De ahí, también, el llamado que varios economistas y columnistas hemos hecho para avanzar en la vía de las reformas estructurales y de la implantación de una política social que tenga como meta prioritaria el logro de una sociedad igualitaria. Convertir la búsqueda de la igualdad en un propósito nacional, considerando que no es incompatible con la libertad. Esto puede lograrse en un entorno de intervención estatal, de combate a la corrupción y de operación de los mercados.
En buena hora la Facultad de Economía de la Universidad de los Andes publicará en el segundo semestre del año un libro de Miguel Urrutia y Christian Robles que se titula 'Política social para la equidad en Colombia-Historia y experiencias', y concluye que “la política social sí tiene la capacidad para reducir la desigualdad en un país como Colombia”. Anotan, sin embargo, dos razones detrás de la falta de efectividad de la política social en el país: “Las limitaciones que impone el bajo recaudo de los impuestos y la poca progresividad de una gran parte del gasto público”.

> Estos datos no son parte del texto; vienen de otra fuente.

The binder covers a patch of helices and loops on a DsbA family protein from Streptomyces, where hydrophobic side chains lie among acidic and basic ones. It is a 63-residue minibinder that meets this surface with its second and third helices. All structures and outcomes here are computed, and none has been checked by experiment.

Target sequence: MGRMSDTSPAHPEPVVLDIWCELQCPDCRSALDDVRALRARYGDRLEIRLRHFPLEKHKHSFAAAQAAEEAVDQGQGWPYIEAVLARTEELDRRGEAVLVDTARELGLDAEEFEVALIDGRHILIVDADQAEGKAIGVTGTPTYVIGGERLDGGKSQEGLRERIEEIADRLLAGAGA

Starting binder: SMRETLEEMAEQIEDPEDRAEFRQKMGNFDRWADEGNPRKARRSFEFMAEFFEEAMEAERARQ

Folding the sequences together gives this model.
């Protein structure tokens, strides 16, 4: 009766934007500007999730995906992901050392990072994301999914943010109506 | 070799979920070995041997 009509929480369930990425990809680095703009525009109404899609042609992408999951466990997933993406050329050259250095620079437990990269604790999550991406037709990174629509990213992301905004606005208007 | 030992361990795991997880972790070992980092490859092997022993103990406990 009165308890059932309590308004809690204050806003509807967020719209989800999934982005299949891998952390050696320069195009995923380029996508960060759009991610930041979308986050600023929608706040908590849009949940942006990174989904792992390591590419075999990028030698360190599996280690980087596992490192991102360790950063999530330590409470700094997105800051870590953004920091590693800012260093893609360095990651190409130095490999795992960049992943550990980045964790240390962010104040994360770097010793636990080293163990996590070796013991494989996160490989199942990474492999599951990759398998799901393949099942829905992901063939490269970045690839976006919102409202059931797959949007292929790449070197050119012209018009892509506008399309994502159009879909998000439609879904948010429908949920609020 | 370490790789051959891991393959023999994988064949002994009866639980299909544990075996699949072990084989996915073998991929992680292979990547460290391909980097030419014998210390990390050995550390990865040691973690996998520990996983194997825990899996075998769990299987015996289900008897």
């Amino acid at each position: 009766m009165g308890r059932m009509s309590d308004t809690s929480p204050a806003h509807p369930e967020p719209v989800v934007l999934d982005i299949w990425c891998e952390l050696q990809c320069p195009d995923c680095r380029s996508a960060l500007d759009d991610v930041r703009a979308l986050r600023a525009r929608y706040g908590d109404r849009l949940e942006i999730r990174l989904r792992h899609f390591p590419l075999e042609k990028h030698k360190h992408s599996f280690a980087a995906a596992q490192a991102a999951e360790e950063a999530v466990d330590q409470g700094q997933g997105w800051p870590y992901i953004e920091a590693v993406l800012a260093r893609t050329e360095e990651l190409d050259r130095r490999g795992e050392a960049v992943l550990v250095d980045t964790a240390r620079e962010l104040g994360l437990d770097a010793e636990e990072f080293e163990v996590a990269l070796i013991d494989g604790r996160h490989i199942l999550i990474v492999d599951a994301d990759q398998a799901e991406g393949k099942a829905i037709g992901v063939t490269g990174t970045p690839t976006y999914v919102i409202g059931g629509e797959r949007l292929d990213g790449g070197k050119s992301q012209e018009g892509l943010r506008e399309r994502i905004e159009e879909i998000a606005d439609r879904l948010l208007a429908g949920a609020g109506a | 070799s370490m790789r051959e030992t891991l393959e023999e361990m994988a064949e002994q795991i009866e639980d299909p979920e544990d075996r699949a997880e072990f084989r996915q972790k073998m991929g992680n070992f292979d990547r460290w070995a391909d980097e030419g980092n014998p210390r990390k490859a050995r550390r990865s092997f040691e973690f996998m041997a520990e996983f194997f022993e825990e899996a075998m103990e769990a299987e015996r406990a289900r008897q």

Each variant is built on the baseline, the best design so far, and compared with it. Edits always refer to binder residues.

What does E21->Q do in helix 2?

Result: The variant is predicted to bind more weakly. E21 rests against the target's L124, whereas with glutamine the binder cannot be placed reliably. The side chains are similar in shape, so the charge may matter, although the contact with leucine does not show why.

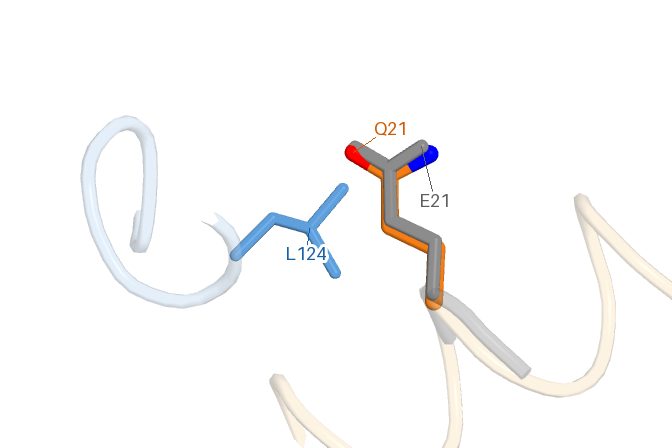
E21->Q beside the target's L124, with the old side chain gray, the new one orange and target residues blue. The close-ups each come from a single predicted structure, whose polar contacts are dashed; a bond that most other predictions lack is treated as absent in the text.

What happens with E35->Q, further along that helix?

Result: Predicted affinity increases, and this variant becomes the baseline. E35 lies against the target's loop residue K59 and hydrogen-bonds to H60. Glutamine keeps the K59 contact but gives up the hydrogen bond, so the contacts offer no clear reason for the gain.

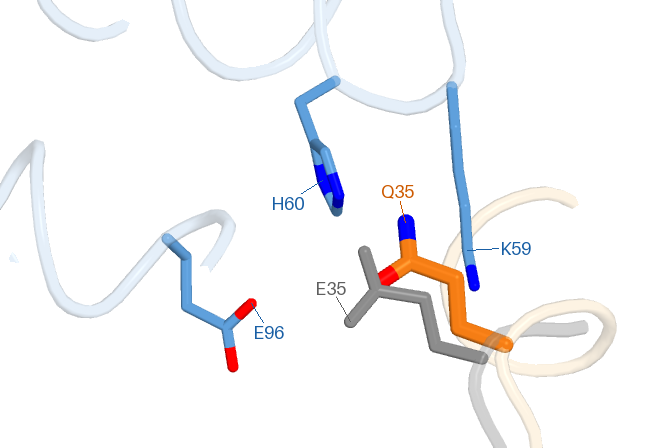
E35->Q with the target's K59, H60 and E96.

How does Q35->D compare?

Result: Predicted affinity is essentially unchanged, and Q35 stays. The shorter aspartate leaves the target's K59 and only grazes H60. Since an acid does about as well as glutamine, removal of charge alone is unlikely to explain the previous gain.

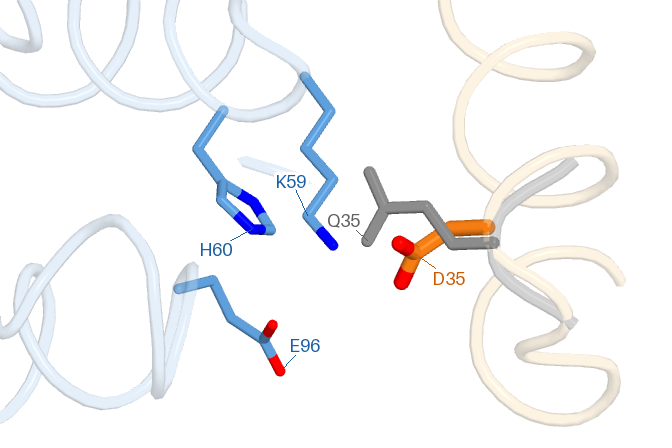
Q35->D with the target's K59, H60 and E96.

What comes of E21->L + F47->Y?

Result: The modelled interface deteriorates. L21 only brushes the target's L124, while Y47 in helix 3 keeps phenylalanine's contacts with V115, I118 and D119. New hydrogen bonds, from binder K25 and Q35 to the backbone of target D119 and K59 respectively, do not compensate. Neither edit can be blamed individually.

Al contrario de lo que generalmente se cree, un planteamiento central del libro es que el nivel alto de impuestos no atenta contra el crecimiento económico. Afirmación que se sustenta en la experiencia de los países ricos a lo largo del siglo XX, que elevaron sustancialmente el recaudo de los impuestos sin afectar de manera negativa sus ritmos de crecimiento. Claro está que no solamente es importante la magnitud de los recaudos, sino la “composición” de estos, particularmente gravar a las personas naturales, la riqueza y la propiedad.

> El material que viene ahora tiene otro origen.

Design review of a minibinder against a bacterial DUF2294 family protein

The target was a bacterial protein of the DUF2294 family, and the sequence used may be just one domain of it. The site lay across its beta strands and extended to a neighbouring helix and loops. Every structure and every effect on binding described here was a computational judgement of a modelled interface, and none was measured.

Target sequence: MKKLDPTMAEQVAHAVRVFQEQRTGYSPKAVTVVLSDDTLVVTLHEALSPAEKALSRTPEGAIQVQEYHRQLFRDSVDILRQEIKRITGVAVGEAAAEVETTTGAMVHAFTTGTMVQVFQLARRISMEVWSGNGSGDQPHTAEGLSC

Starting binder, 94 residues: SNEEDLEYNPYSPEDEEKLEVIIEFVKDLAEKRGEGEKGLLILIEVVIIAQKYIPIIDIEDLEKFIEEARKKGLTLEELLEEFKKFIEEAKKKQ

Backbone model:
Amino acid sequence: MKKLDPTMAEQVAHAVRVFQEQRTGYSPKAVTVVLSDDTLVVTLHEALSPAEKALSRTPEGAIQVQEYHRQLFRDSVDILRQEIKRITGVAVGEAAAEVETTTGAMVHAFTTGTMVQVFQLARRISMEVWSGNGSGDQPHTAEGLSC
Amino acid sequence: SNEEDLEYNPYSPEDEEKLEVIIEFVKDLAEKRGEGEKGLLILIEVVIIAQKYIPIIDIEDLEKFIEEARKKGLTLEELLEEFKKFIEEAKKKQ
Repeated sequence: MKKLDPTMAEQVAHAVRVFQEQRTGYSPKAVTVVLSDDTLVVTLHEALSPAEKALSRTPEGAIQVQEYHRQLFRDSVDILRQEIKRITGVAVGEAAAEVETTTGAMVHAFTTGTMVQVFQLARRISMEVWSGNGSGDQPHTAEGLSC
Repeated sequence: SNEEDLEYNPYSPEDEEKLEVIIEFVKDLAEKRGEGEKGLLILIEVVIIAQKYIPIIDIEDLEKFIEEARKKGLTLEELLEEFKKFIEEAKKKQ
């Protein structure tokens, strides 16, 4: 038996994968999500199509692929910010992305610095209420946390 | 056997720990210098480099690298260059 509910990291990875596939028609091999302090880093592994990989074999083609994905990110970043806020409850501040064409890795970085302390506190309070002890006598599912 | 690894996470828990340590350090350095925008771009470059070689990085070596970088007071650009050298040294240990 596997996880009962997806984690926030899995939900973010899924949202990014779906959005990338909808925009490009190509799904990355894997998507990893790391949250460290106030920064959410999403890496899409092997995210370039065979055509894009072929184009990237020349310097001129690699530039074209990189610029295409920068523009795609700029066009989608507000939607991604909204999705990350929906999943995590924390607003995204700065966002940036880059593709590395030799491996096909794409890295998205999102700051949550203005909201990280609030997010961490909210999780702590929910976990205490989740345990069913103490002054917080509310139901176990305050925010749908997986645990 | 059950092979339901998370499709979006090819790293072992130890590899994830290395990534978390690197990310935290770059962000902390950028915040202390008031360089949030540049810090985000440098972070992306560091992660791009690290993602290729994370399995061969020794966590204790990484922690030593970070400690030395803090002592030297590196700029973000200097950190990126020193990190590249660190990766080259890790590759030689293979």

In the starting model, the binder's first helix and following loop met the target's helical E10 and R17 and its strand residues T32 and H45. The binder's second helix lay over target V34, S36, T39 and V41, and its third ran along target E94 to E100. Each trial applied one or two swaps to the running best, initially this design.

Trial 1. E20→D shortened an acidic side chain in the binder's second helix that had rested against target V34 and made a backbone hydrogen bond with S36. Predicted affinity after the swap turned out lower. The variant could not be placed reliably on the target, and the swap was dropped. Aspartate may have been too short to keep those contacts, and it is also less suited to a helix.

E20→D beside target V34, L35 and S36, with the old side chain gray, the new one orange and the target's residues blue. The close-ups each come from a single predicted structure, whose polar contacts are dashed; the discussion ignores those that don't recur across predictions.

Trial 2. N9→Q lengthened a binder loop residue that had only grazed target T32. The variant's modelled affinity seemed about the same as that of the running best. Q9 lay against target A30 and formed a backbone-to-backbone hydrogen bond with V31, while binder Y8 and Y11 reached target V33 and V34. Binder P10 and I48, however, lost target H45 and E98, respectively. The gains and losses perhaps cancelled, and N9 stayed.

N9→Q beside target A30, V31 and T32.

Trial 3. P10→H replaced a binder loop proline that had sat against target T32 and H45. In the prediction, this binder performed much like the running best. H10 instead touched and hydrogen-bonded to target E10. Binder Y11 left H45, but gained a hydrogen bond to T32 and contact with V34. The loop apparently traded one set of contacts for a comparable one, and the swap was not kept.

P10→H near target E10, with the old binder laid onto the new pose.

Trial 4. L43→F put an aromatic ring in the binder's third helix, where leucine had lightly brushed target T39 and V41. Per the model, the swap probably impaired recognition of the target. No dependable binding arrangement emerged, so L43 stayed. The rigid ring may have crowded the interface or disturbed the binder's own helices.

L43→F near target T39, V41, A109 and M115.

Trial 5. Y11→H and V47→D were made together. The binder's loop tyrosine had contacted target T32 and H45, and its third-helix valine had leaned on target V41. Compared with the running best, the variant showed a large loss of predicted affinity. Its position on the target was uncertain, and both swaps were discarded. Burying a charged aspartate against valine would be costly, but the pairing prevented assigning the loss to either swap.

Estos impuestos tienen claros efectos redistributivos y en América Latina no han tenido mayor aceptación, por lo cual la tributación recae sobre los impuestos indirectos, de menor capacidad distributiva.
El otro aspecto fundamental de la política social es la orientación del gasto. La primera gráfica del libro dibuja el índice Gini –que mide la distribución de los ingresos en una economía– antes y después de impuestos y transferencias, para confirmar la triste realidad –bien conocida en Colombia– de que el gasto del Gobierno “no tiene un impacto perceptible sobre la distribución del ingreso de las personas”. Así las cosas, ni los impuestos ni el gasto público mejoran la igualdad económica en el país. Porque no atienden a la progresividad y se desvían por culpa de la corrupción.

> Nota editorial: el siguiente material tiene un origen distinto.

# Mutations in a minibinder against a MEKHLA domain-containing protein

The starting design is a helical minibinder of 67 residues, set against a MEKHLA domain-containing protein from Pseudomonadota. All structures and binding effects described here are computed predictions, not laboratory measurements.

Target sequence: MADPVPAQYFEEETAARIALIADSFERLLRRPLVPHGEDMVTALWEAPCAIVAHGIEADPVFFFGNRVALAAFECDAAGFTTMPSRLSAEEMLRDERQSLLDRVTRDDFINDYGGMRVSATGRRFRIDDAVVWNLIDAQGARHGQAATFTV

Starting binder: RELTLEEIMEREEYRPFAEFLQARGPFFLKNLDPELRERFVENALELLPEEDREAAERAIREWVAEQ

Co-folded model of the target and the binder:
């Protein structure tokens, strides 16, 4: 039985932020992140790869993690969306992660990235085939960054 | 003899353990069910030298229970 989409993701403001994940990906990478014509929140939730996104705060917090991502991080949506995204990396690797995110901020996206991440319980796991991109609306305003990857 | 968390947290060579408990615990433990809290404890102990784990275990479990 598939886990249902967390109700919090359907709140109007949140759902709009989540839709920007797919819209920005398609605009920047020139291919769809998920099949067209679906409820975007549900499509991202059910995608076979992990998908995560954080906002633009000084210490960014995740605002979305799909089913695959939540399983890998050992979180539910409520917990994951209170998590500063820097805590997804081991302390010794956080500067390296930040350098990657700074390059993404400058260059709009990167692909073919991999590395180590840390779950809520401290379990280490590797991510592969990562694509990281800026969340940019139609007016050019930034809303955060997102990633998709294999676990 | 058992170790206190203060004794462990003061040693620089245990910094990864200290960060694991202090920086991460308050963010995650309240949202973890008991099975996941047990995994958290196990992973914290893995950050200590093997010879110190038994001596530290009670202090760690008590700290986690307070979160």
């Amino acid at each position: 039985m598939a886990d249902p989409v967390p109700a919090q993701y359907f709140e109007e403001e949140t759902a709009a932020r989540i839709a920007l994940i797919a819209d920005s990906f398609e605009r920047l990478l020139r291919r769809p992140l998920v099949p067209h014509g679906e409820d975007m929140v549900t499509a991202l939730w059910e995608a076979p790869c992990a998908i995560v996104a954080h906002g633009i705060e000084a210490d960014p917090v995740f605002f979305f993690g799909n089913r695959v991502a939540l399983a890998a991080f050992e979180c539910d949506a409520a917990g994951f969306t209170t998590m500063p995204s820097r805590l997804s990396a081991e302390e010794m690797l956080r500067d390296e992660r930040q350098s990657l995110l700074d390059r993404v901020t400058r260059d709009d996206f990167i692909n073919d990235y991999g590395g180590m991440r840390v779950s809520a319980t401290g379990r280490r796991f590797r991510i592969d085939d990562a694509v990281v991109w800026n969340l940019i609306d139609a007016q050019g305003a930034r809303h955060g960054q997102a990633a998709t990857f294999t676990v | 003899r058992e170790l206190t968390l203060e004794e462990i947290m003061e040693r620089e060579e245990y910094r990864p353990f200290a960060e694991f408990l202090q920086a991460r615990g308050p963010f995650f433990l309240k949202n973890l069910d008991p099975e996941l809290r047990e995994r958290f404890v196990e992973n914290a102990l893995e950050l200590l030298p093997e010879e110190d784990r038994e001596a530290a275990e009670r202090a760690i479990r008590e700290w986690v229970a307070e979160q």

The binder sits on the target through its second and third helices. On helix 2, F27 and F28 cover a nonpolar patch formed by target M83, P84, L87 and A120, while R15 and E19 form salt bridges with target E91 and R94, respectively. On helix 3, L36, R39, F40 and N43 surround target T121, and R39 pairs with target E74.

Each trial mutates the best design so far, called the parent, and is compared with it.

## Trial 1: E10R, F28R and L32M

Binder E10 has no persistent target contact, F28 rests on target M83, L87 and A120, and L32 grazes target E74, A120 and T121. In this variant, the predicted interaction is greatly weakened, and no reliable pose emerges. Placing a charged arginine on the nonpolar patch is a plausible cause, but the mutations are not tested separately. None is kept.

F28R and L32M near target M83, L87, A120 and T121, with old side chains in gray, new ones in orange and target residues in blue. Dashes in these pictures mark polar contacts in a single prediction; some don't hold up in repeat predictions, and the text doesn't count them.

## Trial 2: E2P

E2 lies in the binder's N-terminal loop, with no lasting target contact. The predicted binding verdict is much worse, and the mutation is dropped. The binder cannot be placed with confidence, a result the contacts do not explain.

La segunda parte del libro revisa la experiencia y el impacto de los programas gubernamentales puestos en marcha en los últimos casi 50 años, algunos de los cuales tuvieron impactos positivos sobre la desigualdad, pero fueron modificándose y desmontándose con el paso de los años. Lo que señala que programas bien diseñados, enfocados en la población más vulnerable y adoptados como política de Estado logran, efectivamente, mejorar las condiciones sociales de la población.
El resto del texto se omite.